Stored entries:
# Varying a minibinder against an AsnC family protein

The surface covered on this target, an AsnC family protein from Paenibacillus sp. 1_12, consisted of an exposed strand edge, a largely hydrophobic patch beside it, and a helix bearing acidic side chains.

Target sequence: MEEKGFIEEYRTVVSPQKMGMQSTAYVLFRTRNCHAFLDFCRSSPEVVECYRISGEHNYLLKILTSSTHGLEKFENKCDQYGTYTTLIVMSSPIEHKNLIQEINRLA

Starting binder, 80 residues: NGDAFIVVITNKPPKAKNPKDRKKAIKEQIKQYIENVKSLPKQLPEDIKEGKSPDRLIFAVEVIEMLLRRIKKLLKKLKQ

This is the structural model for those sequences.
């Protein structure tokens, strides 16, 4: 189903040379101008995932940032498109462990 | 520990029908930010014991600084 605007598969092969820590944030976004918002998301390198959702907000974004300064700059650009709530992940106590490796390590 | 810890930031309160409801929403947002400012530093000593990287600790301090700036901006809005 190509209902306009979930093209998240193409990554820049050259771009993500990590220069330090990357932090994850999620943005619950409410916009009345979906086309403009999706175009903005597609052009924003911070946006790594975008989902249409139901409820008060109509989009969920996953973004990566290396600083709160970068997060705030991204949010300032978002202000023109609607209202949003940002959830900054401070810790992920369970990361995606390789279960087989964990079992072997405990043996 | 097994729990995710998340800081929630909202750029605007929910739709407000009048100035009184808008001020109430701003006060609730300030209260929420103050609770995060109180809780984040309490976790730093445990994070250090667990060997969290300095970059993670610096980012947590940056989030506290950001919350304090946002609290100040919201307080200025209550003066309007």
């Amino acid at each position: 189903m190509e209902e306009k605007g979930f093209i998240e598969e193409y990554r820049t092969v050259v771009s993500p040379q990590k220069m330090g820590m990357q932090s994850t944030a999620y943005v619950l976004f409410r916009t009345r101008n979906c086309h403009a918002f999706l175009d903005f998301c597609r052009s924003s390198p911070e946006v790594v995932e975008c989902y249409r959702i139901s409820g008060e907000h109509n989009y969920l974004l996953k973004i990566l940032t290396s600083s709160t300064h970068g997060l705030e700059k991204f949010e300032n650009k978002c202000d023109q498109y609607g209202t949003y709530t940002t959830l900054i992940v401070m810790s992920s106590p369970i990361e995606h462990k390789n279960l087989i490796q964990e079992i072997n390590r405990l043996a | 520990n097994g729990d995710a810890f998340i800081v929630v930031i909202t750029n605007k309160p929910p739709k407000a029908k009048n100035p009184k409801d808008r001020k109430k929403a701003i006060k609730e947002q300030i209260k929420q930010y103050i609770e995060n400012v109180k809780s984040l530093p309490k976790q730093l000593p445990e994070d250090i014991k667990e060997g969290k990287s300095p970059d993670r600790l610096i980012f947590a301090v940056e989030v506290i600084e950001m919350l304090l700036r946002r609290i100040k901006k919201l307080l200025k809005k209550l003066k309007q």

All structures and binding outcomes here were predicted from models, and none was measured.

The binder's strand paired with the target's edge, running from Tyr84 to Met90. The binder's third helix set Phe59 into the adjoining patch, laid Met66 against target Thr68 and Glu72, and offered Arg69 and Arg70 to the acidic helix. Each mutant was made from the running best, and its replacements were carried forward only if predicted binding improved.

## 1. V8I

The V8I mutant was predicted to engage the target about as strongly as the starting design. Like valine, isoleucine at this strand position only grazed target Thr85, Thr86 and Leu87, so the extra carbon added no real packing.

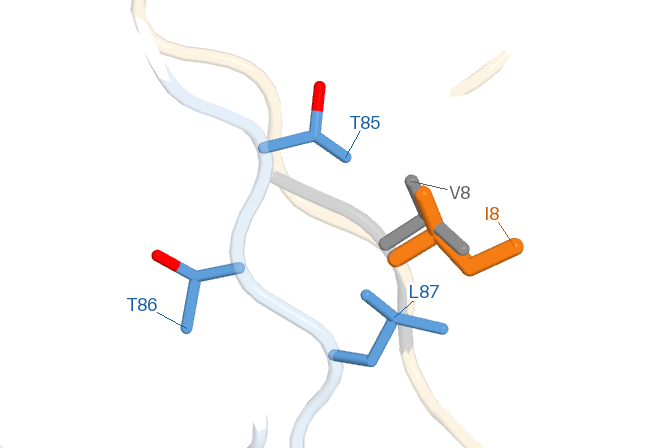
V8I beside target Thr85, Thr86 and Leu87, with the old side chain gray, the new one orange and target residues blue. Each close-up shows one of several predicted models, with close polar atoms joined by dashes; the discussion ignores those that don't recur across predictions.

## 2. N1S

- [Exercise requirements]:
Give every line of the data above again as it stands; the pictures stay out.

- [Task answer]:
# Varying a minibinder against an AsnC family protein

The surface covered on this target, an AsnC family protein from Paenibacillus sp. 1_12, consisted of an exposed strand edge, a largely hydrophobic patch beside it, and a helix bearing acidic side chains.

Target sequence: MEEKGFIEEYRTVVSPQKMGMQSTAYVLFRTRNCHAFLDFCRSSPEVVECYRISGEHNYLLKILTSSTHGLEKFENKCDQYGTYTTLIVMSSPIEHKNLIQEINRLA

Starting binder, 80 residues: NGDAFIVVITNKPPKAKNPKDRKKAIKEQIKQYIENVKSLPKQLPEDIKEGKSPDRLIFAVEVIEMLLRRIKKLLKKLKQ

This is the structural model for those sequences.
């Protein structure tokens, strides 16, 4: 189903040379101008995932940032498109462990 | 520990029908930010014991600084 605007598969092969820590944030976004918002998301390198959702907000974004300064700059650009709530992940106590490796390590 | 810890930031309160409801929403947002400012530093000593990287600790301090700036901006809005 190509209902306009979930093209998240193409990554820049050259771009993500990590220069330090990357932090994850999620943005619950409410916009009345979906086309403009999706175009903005597609052009924003911070946006790594975008989902249409139901409820008060109509989009969920996953973004990566290396600083709160970068997060705030991204949010300032978002202000023109609607209202949003940002959830900054401070810790992920369970990361995606390789279960087989964990079992072997405990043996 | 097994729990995710998340800081929630909202750029605007929910739709407000009048100035009184808008001020109430701003006060609730300030209260929420103050609770995060109180809780984040309490976790730093445990994070250090667990060997969290300095970059993670610096980012947590940056989030506290950001919350304090946002609290100040919201307080200025209550003066309007």
């Amino acid at each position: 189903m190509e209902e306009k605007g979930f093209i998240e598969e193409y990554r820049t092969v050259v771009s993500p040379q990590k220069m330090g820590m990357q932090s994850t944030a999620y943005v619950l976004f409410r916009t009345r101008n979906c086309h403009a918002f999706l175009d903005f998301c597609r052009s924003s390198p911070e946006v790594v995932e975008c989902y249409r959702i139901s409820g008060e907000h109509n989009y969920l974004l996953k973004i990566l940032t290396s600083s709160t300064h970068g997060l705030e700059k991204f949010e300032n650009k978002c202000d023109q498109y609607g209202t949003y709530t940002t959830l900054i992940v401070m810790s992920s106590p369970i990361e995606h462990k390789n279960l087989i490796q964990e079992i072997n390590r405990l043996a | 520990n097994g729990d995710a810890f998340i800081v929630v930031i909202t750029n605007k309160p929910p739709k407000a029908k009048n100035p009184k409801d808008r001020k109430k929403a701003i006060k609730e947002q300030i209260k929420q930010y103050i609770e995060n400012v109180k809780s984040l530093p309490k976790q730093l000593p445990e994070d250090i014991k667990e060997g969290k990287s300095p970059d993670r600790l610096i980012f947590a301090v940056e989030v506290i600084e950001m919350l304090l700036r946002r609290i100040k901006k919201l307080l200025k809005k209550l003066k309007q």

All structures and binding outcomes here were predicted from models, and none was measured.

The binder's strand paired with the target's edge, running from Tyr84 to Met90. The binder's third helix set Phe59 into the adjoining patch, laid Met66 against target Thr68 and Glu72, and offered Arg69 and Arg70 to the acidic helix. Each mutant was made from the running best, and its replacements were carried forward only if predicted binding improved.

## 1. V8I

The V8I mutant was predicted to engage the target about as strongly as the starting design. Like valine, isoleucine at this strand position only grazed target Thr85, Thr86 and Leu87, so the extra carbon added no real packing.

V8I beside target Thr85, Thr86 and Leu87, with the old side chain gray, the new one orange and target residues blue. Each close-up shows one of several predicted models, with close polar atoms joined by dashes; the discussion ignores those that don't recur across predictions.

## 2. N1S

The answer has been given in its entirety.